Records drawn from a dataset
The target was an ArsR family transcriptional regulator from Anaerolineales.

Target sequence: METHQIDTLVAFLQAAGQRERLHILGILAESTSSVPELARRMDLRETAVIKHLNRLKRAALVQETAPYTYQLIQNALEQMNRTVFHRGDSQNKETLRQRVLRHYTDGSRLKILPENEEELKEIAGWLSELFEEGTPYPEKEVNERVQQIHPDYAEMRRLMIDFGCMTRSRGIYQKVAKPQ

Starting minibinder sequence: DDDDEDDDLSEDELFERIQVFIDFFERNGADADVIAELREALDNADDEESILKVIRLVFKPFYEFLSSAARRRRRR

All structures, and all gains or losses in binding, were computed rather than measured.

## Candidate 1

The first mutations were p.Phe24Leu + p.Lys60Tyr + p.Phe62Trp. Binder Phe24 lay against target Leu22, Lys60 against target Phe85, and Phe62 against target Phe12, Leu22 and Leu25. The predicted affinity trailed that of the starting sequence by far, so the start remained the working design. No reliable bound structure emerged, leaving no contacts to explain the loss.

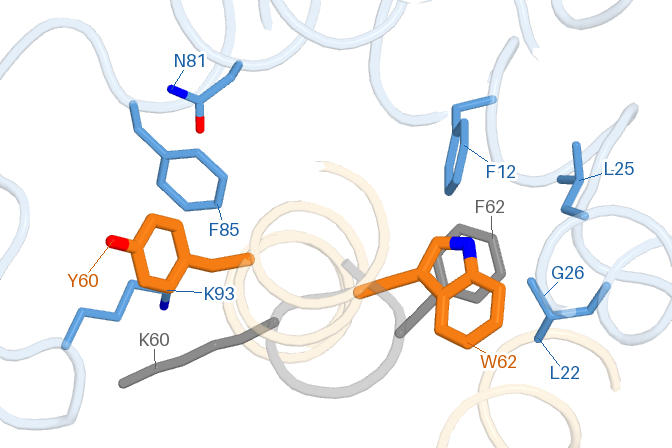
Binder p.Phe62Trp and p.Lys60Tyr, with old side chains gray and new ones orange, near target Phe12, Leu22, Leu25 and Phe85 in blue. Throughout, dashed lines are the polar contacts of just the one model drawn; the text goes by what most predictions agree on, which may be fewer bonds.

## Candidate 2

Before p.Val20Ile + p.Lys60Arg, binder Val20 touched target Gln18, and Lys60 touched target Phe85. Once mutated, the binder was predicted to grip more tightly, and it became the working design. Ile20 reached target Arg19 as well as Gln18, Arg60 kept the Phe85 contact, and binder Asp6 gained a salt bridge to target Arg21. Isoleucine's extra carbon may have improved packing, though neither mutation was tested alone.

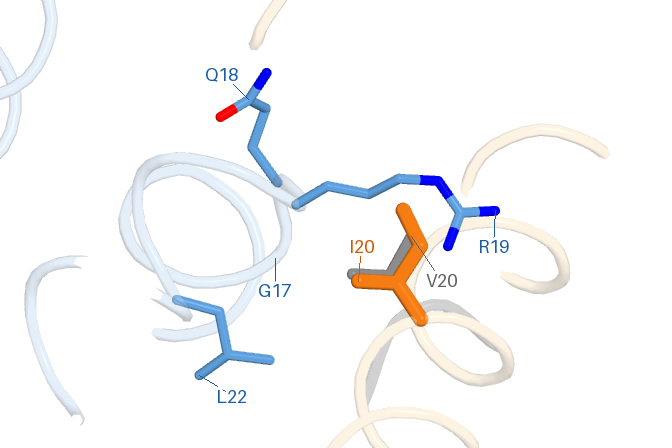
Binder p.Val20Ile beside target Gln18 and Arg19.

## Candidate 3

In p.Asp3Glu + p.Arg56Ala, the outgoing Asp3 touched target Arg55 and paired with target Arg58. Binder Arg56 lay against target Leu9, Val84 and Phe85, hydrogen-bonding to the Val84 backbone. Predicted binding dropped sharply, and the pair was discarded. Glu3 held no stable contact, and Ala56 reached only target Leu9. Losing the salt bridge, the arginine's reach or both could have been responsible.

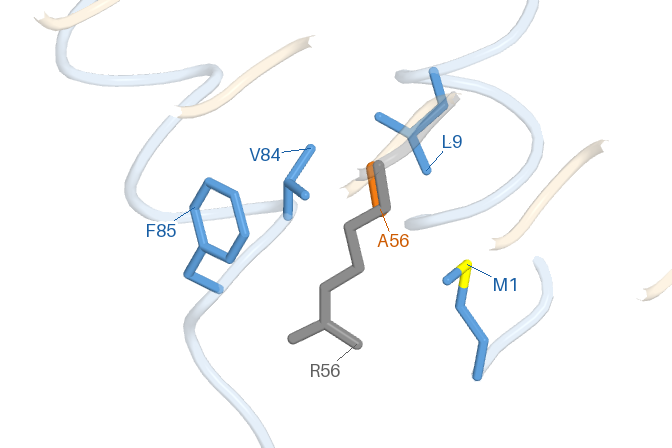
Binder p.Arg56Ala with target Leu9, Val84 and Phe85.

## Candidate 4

Task brief
Quote every line of the records above, from the first down to the one holding "## Candidate 1", exactly as written.

Completed exercise
The target was an ArsR family transcriptional regulator from Anaerolineales.

Target sequence: METHQIDTLVAFLQAAGQRERLHILGILAESTSSVPELARRMDLRETAVIKHLNRLKRAALVQETAPYTYQLIQNALEQMNRTVFHRGDSQNKETLRQRVLRHYTDGSRLKILPENEEELKEIAGWLSELFEEGTPYPEKEVNERVQQIHPDYAEMRRLMIDFGCMTRSRGIYQKVAKPQ

Starting minibinder sequence: DDDDEDDDLSEDELFERIQVFIDFFERNGADADVIAELREALDNADDEESILKVIRLVFKPFYEFLSSAARRRRRR

All structures, and all gains or losses in binding, were computed rather than measured.

## Candidate 1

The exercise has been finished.